• WHAT IS NEEDED: The records below are to be set down again exactly, with the pictures left out.

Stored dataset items
== Segment start ==

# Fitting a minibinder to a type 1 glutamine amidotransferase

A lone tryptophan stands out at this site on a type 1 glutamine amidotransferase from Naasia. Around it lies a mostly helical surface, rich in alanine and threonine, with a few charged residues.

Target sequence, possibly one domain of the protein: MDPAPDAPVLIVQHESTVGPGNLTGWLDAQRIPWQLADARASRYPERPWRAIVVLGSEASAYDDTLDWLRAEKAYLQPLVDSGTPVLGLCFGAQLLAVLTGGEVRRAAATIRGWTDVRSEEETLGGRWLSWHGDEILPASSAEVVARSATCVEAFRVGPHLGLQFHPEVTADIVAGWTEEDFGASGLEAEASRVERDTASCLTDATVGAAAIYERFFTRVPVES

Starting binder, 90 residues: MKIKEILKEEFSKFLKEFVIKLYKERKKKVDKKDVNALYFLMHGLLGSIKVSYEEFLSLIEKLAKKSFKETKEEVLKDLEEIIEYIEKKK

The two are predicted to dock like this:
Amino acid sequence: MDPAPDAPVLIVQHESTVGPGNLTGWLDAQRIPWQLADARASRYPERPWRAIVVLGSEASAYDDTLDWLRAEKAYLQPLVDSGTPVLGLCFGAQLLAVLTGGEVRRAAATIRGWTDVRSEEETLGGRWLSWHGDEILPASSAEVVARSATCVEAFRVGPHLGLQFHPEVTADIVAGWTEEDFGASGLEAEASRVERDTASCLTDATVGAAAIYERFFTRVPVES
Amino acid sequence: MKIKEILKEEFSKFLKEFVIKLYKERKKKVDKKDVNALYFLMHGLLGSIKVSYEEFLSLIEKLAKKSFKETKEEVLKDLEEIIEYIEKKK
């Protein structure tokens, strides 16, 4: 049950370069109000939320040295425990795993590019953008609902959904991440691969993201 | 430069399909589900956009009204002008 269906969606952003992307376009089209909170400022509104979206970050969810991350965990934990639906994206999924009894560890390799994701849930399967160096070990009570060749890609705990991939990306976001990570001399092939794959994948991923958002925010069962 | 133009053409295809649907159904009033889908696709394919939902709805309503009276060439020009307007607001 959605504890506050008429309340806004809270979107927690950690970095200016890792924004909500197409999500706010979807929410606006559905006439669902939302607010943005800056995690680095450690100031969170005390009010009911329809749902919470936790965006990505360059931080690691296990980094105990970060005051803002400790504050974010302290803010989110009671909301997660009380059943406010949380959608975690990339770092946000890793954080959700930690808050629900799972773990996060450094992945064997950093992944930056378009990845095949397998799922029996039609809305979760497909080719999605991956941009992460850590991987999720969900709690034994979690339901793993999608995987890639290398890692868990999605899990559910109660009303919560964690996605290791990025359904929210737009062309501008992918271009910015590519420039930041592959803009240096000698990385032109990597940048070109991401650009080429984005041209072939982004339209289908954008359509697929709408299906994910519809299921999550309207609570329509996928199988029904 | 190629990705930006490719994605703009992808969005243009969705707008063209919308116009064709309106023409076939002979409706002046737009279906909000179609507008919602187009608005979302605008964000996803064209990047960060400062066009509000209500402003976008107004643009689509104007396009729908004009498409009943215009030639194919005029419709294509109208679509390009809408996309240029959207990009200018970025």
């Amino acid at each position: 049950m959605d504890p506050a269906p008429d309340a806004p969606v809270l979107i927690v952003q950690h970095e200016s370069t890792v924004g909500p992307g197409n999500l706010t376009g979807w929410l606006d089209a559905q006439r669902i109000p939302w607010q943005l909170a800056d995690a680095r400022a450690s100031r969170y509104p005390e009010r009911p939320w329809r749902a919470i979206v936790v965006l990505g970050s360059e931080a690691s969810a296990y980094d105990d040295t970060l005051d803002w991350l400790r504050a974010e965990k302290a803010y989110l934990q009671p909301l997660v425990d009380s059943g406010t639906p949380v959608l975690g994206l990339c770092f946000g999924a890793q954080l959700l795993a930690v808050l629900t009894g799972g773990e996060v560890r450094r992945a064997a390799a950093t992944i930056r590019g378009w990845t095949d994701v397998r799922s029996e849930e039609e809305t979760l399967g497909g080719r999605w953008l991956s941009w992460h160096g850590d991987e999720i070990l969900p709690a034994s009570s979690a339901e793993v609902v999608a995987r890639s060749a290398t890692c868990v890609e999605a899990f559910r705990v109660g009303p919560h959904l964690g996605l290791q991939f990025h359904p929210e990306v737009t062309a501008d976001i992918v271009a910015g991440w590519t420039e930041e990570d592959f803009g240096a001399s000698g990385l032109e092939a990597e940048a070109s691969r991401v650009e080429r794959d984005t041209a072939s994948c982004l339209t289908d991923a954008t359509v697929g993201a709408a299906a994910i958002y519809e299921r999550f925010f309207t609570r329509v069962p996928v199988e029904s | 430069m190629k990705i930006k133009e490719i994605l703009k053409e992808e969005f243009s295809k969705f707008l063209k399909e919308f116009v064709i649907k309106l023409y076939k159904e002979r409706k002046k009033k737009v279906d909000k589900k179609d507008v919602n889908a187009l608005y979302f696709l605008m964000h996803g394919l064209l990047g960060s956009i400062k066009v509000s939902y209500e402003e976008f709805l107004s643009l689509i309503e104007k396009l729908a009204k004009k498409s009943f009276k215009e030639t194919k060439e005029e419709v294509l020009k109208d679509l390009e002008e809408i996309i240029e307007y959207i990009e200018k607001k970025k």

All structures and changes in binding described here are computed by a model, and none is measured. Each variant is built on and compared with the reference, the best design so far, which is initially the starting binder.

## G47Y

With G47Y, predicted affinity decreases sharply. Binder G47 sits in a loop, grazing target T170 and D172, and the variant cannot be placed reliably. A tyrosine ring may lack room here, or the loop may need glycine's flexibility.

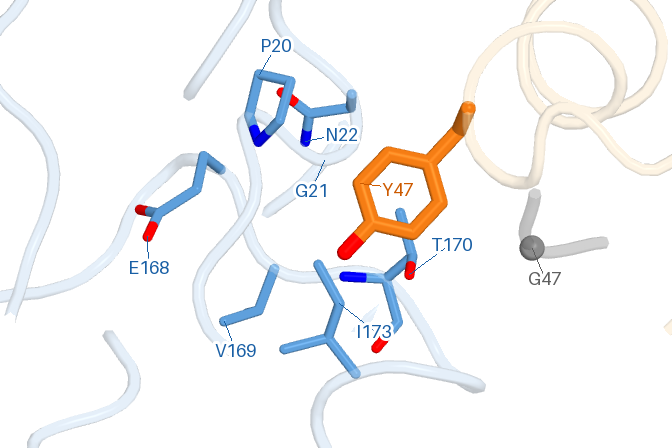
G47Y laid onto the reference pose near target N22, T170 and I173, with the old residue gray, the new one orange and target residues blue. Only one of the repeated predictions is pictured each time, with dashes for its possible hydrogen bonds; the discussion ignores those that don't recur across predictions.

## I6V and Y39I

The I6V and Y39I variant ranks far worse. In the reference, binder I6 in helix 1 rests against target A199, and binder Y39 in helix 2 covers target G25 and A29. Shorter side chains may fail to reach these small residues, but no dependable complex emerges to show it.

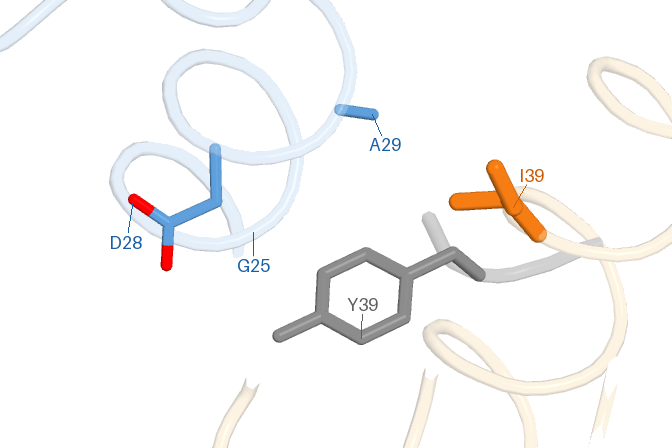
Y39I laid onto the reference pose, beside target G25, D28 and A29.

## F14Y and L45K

== Segment end ==

• EXERCISE RESPONSE:
# Fitting a minibinder to a type 1 glutamine amidotransferase

A lone tryptophan stands out at this site on a type 1 glutamine amidotransferase from Naasia. Around it lies a mostly helical surface, rich in alanine and threonine, with a few charged residues.

Target sequence, possibly one domain of the protein: MDPAPDAPVLIVQHESTVGPGNLTGWLDAQRIPWQLADARASRYPERPWRAIVVLGSEASAYDDTLDWLRAEKAYLQPLVDSGTPVLGLCFGAQLLAVLTGGEVRRAAATIRGWTDVRSEEETLGGRWLSWHGDEILPASSAEVVARSATCVEAFRVGPHLGLQFHPEVTADIVAGWTEEDFGASGLEAEASRVERDTASCLTDATVGAAAIYERFFTRVPVES

Starting binder, 90 residues: MKIKEILKEEFSKFLKEFVIKLYKERKKKVDKKDVNALYFLMHGLLGSIKVSYEEFLSLIEKLAKKSFKETKEEVLKDLEEIIEYIEKKK

The two are predicted to dock like this:
Amino acid sequence: MDPAPDAPVLIVQHESTVGPGNLTGWLDAQRIPWQLADARASRYPERPWRAIVVLGSEASAYDDTLDWLRAEKAYLQPLVDSGTPVLGLCFGAQLLAVLTGGEVRRAAATIRGWTDVRSEEETLGGRWLSWHGDEILPASSAEVVARSATCVEAFRVGPHLGLQFHPEVTADIVAGWTEEDFGASGLEAEASRVERDTASCLTDATVGAAAIYERFFTRVPVES
Amino acid sequence: MKIKEILKEEFSKFLKEFVIKLYKERKKKVDKKDVNALYFLMHGLLGSIKVSYEEFLSLIEKLAKKSFKETKEEVLKDLEEIIEYIEKKK
């Protein structure tokens, strides 16, 4: 049950370069109000939320040295425990795993590019953008609902959904991440691969993201 | 430069399909589900956009009204002008 269906969606952003992307376009089209909170400022509104979206970050969810991350965990934990639906994206999924009894560890390799994701849930399967160096070990009570060749890609705990991939990306976001990570001399092939794959994948991923958002925010069962 | 133009053409295809649907159904009033889908696709394919939902709805309503009276060439020009307007607001 959605504890506050008429309340806004809270979107927690950690970095200016890792924004909500197409999500706010979807929410606006559905006439669902939302607010943005800056995690680095450690100031969170005390009010009911329809749902919470936790965006990505360059931080690691296990980094105990970060005051803002400790504050974010302290803010989110009671909301997660009380059943406010949380959608975690990339770092946000890793954080959700930690808050629900799972773990996060450094992945064997950093992944930056378009990845095949397998799922029996039609809305979760497909080719999605991956941009992460850590991987999720969900709690034994979690339901793993999608995987890639290398890692868990999605899990559910109660009303919560964690996605290791990025359904929210737009062309501008992918271009910015590519420039930041592959803009240096000698990385032109990597940048070109991401650009080429984005041209072939982004339209289908954008359509697929709408299906994910519809299921999550309207609570329509996928199988029904 | 190629990705930006490719994605703009992808969005243009969705707008063209919308116009064709309106023409076939002979409706002046737009279906909000179609507008919602187009608005979302605008964000996803064209990047960060400062066009509000209500402003976008107004643009689509104007396009729908004009498409009943215009030639194919005029419709294509109208679509390009809408996309240029959207990009200018970025």
């Amino acid at each position: 049950m959605d504890p506050a269906p008429d309340a806004p969606v809270l979107i927690v952003q950690h970095e200016s370069t890792v924004g909500p992307g197409n999500l706010t376009g979807w929410l606006d089209a559905q006439r669902i109000p939302w607010q943005l909170a800056d995690a680095r400022a450690s100031r969170y509104p005390e009010r009911p939320w329809r749902a919470i979206v936790v965006l990505g970050s360059e931080a690691s969810a296990y980094d105990d040295t970060l005051d803002w991350l400790r504050a974010e965990k302290a803010y989110l934990q009671p909301l997660v425990d009380s059943g406010t639906p949380v959608l975690g994206l990339c770092f946000g999924a890793q954080l959700l795993a930690v808050l629900t009894g799972g773990e996060v560890r450094r992945a064997a390799a950093t992944i930056r590019g378009w990845t095949d994701v397998r799922s029996e849930e039609e809305t979760l399967g497909g080719r999605w953008l991956s941009w992460h160096g850590d991987e999720i070990l969900p709690a034994s009570s979690a339901e793993v609902v999608a995987r890639s060749a290398t890692c868990v890609e999605a899990f559910r705990v109660g009303p919560h959904l964690g996605l290791q991939f990025h359904p929210e990306v737009t062309a501008d976001i992918v271009a910015g991440w590519t420039e930041e990570d592959f803009g240096a001399s000698g990385l032109e092939a990597e940048a070109s691969r991401v650009e080429r794959d984005t041209a072939s994948c982004l339209t289908d991923a954008t359509v697929g993201a709408a299906a994910i958002y519809e299921r999550f925010f309207t609570r329509v069962p996928v199988e029904s | 430069m190629k990705i930006k133009e490719i994605l703009k053409e992808e969005f243009s295809k969705f707008l063209k399909e919308f116009v064709i649907k309106l023409y076939k159904e002979r409706k002046k009033k737009v279906d909000k589900k179609d507008v919602n889908a187009l608005y979302f696709l605008m964000h996803g394919l064209l990047g960060s956009i400062k066009v509000s939902y209500e402003e976008f709805l107004s643009l689509i309503e104007k396009l729908a009204k004009k498409s009943f009276k215009e030639t194919k060439e005029e419709v294509l020009k109208d679509l390009e002008e809408i996309i240029e307007y959207i990009e200018k607001k970025k």

All structures and changes in binding described here are computed by a model, and none is measured. Each variant is built on and compared with the reference, the best design so far, which is initially the starting binder.

## G47Y

With G47Y, predicted affinity decreases sharply. Binder G47 sits in a loop, grazing target T170 and D172, and the variant cannot be placed reliably. A tyrosine ring may lack room here, or the loop may need glycine's flexibility.

G47Y laid onto the reference pose near target N22, T170 and I173, with the old residue gray, the new one orange and target residues blue. Only one of the repeated predictions is pictured each time, with dashes for its possible hydrogen bonds; the discussion ignores those that don't recur across predictions.

## I6V and Y39I

The I6V and Y39I variant ranks far worse. In the reference, binder I6 in helix 1 rests against target A199, and binder Y39 in helix 2 covers target G25 and A29. Shorter side chains may fail to reach these small residues, but no dependable complex emerges to show it.

Y39I laid onto the reference pose, beside target G25, D28 and A29.

## F14Y and L45K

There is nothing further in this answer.